■ **Records from a dataset**
====
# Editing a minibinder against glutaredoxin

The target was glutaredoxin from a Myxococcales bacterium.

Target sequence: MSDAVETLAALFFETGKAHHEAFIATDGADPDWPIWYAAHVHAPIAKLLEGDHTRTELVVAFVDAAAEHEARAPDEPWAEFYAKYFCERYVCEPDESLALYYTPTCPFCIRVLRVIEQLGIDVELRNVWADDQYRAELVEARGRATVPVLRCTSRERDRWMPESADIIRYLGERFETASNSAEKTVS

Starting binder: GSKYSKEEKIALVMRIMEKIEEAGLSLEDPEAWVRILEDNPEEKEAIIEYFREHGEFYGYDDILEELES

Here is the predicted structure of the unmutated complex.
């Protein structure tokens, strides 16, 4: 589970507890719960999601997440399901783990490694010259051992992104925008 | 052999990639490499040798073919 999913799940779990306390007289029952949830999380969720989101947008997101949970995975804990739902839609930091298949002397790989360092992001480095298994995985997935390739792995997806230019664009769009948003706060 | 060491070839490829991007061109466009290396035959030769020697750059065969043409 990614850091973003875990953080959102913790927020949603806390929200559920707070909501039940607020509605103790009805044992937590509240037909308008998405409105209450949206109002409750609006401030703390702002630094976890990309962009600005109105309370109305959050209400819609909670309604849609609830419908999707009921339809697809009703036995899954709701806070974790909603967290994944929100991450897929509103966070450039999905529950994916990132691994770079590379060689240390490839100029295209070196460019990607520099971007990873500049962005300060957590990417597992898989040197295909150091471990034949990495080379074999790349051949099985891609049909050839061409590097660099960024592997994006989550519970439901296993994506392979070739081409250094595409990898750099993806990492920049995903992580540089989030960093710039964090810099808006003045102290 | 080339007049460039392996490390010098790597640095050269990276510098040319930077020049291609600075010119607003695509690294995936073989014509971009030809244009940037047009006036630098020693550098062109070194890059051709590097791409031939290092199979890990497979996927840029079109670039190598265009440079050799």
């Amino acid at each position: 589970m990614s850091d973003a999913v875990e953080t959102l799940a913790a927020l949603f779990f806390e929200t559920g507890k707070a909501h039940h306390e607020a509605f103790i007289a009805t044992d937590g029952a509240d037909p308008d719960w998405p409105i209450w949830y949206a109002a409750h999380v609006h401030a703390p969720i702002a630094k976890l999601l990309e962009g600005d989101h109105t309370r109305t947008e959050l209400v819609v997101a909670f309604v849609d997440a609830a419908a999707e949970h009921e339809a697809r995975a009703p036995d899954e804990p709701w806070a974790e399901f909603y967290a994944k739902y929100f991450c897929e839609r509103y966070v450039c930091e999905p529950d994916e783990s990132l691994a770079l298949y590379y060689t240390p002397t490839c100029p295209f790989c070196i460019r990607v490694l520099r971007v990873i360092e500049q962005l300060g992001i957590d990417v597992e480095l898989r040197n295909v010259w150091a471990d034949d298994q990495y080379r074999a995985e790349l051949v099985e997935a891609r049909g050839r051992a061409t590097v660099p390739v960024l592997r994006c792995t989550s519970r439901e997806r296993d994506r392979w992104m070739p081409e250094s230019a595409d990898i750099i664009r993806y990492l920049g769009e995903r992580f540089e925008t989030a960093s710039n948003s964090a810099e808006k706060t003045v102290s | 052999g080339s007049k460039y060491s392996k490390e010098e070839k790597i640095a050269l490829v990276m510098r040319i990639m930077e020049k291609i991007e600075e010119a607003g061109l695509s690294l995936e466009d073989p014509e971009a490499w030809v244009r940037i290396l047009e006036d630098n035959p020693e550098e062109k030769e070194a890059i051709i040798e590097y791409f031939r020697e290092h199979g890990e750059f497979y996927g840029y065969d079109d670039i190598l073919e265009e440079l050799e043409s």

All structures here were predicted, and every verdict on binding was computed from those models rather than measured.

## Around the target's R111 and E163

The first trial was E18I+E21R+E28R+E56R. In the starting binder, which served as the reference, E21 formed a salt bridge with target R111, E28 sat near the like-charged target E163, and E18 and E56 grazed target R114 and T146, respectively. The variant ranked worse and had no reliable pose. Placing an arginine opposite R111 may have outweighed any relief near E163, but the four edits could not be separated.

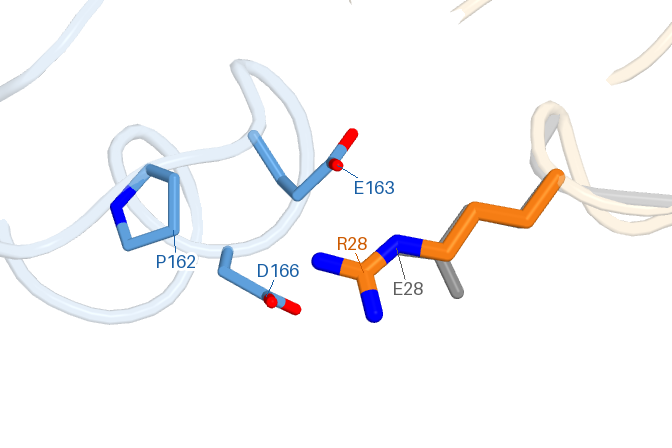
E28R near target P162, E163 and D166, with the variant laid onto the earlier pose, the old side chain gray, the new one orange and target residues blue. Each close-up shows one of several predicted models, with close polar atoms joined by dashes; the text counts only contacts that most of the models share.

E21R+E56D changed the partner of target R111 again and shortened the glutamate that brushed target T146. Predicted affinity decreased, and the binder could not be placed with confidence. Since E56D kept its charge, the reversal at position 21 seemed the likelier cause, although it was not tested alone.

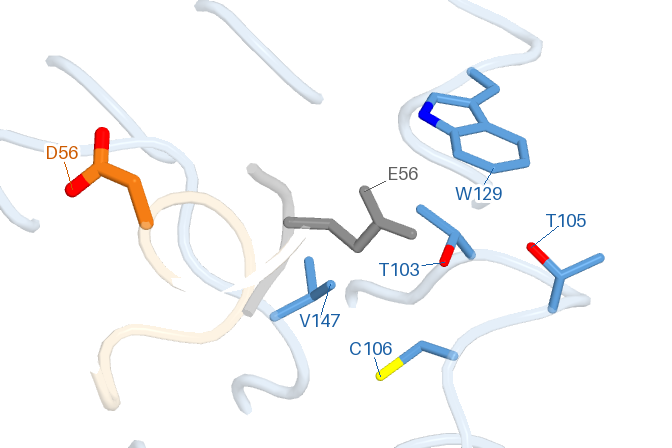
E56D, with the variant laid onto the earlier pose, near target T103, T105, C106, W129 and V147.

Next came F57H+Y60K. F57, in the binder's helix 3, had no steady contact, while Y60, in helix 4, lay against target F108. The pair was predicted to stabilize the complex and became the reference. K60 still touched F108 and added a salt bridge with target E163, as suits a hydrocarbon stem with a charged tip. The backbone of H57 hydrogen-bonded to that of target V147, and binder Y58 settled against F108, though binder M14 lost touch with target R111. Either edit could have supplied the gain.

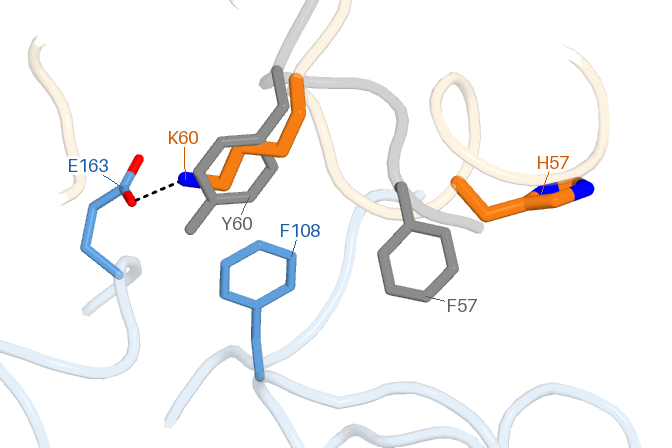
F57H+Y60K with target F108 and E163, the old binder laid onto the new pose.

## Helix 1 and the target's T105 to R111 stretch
====
■ **What is expected**
Look over the entries above and count the lines where the word "earlier" appears, then report only that count.

■ **Answer to this problem**
2